### To do
Only a number is wanted here: the number of lines of the data that include "each".

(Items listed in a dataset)
---*---

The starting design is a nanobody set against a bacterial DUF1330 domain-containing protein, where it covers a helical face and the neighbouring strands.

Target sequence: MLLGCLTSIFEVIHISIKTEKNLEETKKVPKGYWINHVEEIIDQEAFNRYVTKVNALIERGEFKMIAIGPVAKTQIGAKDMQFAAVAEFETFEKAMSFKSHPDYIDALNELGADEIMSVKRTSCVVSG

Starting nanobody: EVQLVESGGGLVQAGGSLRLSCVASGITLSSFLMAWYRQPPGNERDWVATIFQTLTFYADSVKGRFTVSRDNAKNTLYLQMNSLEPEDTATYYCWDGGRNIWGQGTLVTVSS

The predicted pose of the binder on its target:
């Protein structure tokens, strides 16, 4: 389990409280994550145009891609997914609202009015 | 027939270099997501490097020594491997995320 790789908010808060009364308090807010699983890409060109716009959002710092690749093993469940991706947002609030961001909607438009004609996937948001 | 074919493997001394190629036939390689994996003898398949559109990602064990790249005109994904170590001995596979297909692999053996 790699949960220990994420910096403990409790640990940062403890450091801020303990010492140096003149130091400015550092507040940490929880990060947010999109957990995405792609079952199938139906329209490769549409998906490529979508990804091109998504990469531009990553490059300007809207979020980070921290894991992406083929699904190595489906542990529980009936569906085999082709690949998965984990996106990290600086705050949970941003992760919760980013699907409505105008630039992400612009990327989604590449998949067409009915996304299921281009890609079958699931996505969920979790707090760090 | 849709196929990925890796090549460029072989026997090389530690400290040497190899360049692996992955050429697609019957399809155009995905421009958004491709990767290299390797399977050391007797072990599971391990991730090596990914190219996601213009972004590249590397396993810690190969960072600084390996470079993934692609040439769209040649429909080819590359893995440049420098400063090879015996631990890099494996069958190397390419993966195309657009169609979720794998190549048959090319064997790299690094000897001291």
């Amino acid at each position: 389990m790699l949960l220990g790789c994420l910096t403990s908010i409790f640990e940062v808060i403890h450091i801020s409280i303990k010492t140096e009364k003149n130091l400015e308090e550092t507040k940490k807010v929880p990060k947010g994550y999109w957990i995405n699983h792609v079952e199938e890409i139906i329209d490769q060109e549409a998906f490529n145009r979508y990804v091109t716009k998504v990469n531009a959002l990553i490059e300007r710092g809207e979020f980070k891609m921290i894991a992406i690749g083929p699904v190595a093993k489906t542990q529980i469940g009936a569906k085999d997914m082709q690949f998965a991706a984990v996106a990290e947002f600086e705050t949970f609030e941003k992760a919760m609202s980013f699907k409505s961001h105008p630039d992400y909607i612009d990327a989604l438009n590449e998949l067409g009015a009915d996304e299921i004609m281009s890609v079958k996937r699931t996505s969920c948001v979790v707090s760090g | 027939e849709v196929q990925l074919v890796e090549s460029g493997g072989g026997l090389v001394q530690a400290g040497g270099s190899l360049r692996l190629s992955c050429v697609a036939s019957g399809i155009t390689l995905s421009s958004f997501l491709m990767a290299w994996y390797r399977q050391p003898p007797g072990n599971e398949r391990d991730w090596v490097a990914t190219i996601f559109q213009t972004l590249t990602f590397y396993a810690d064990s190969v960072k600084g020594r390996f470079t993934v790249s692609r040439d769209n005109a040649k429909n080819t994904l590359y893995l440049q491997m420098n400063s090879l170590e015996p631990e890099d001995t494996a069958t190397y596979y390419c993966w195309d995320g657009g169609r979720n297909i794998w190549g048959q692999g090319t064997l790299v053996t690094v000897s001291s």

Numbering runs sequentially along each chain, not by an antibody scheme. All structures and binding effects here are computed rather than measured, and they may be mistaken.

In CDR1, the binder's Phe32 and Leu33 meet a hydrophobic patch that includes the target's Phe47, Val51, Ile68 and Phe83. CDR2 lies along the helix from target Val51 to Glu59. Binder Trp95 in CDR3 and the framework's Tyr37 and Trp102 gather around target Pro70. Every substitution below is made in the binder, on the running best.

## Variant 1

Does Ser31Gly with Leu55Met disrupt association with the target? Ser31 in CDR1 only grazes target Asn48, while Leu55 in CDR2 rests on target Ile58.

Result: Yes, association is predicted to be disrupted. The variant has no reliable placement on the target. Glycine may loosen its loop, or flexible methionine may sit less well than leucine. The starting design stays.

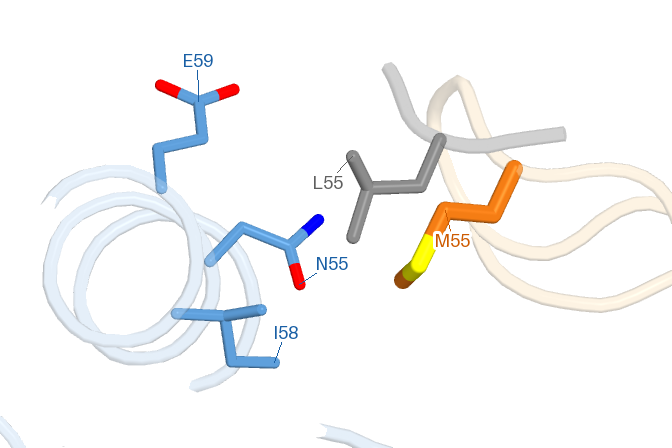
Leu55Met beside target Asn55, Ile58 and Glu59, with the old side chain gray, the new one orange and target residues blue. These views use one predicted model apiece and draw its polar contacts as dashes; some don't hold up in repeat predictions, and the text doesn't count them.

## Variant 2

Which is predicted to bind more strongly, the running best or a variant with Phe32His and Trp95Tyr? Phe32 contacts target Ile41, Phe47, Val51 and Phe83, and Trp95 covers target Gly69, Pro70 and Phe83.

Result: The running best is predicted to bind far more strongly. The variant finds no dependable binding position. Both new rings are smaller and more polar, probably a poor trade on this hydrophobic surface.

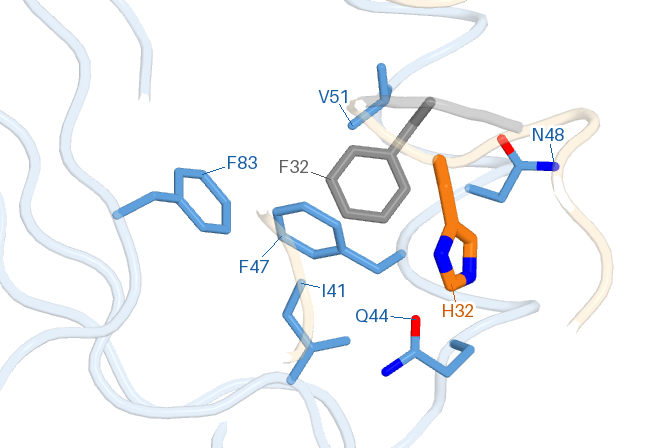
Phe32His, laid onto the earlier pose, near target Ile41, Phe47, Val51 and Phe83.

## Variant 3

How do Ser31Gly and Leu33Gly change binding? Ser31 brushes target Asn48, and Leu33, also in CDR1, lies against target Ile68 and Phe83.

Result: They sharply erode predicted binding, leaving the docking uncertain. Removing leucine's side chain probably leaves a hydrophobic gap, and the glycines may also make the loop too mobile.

---*---

### Task solution
2